- What to work on:
Copy every line of the following data that includes the string "beside".

[Records drawn from a dataset]
Segment Open

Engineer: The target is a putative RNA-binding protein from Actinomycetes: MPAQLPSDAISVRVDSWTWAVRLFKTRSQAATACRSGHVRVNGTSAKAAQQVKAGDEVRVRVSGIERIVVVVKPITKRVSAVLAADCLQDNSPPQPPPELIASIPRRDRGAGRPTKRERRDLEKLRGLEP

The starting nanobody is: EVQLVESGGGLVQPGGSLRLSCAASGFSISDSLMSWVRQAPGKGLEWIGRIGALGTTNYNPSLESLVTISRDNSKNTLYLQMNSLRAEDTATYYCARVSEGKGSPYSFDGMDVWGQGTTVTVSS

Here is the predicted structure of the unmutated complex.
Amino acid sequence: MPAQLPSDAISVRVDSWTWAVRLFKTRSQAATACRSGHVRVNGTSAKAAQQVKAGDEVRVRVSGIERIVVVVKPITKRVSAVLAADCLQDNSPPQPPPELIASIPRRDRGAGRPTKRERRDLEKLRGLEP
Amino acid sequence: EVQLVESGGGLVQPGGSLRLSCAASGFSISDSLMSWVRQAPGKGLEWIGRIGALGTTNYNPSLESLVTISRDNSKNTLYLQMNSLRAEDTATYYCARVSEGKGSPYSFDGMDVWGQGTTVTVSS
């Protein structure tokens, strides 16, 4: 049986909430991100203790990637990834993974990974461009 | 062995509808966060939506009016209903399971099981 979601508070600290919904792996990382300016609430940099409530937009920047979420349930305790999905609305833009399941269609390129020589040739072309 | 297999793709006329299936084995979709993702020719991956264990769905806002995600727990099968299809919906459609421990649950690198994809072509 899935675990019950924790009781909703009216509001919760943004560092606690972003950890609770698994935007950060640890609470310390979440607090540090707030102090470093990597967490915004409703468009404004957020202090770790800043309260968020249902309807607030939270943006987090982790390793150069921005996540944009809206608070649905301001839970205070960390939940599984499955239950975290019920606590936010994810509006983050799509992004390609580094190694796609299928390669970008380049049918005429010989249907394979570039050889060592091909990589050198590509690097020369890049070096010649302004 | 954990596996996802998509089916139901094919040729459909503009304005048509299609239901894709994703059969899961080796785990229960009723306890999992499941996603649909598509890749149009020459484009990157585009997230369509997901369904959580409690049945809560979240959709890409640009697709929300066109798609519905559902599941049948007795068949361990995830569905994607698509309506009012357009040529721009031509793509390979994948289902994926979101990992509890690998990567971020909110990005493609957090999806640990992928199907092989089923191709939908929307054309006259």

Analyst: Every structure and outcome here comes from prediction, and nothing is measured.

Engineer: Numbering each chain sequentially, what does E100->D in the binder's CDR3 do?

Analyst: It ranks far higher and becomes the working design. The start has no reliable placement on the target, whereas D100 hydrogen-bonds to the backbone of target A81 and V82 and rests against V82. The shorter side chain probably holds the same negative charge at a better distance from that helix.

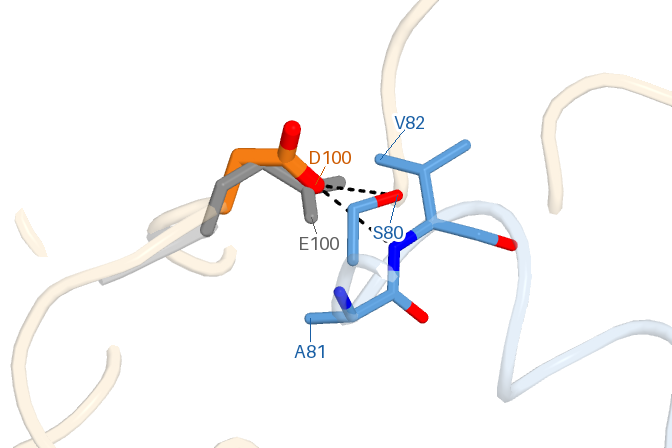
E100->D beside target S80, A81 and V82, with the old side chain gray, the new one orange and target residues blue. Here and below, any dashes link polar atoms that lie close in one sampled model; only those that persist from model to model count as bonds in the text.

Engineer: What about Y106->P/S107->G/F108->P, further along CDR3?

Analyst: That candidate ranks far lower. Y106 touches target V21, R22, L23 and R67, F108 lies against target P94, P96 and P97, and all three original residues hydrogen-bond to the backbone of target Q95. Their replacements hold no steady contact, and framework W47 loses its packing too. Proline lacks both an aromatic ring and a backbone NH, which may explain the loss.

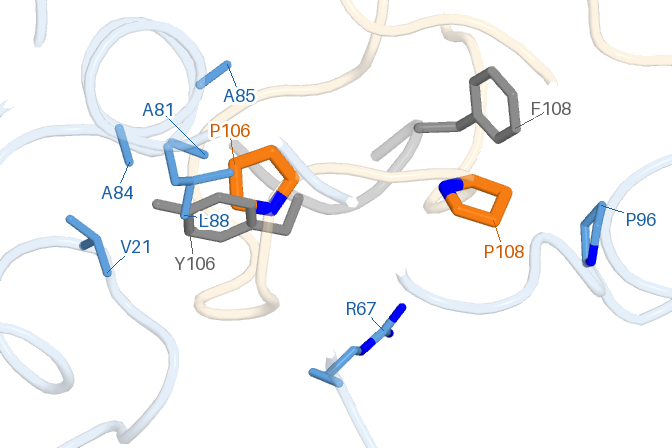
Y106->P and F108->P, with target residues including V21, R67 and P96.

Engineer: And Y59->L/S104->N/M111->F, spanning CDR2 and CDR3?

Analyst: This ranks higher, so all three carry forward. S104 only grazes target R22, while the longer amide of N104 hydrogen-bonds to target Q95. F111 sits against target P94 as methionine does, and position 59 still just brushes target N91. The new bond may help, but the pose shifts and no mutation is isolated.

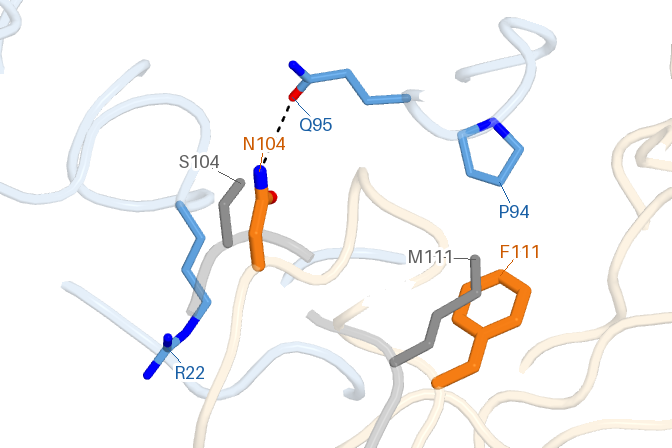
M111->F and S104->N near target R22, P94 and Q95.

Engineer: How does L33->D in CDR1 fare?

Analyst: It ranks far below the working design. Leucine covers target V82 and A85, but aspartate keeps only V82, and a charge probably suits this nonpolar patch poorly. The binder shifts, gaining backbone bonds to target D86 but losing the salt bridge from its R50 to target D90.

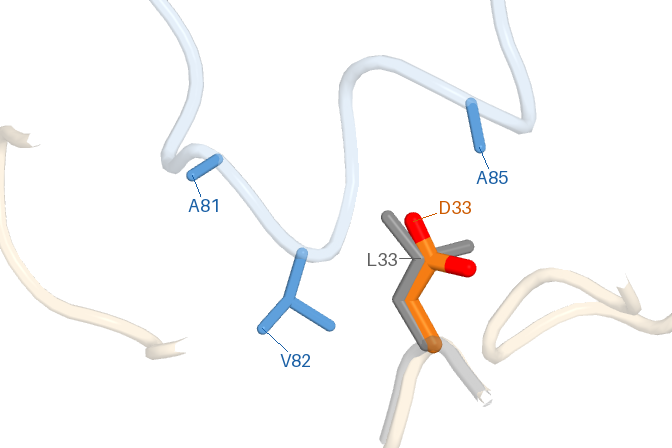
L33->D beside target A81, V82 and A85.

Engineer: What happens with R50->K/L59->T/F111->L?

Segment Closed

- The completed task:
E100->D beside target S80, A81 and V82, with the old side chain gray, the new one orange and target residues blue. Here and below, any dashes link polar atoms that lie close in one sampled model; only those that persist from model to model count as bonds in the text.
L33->D beside target A81, V82 and A85.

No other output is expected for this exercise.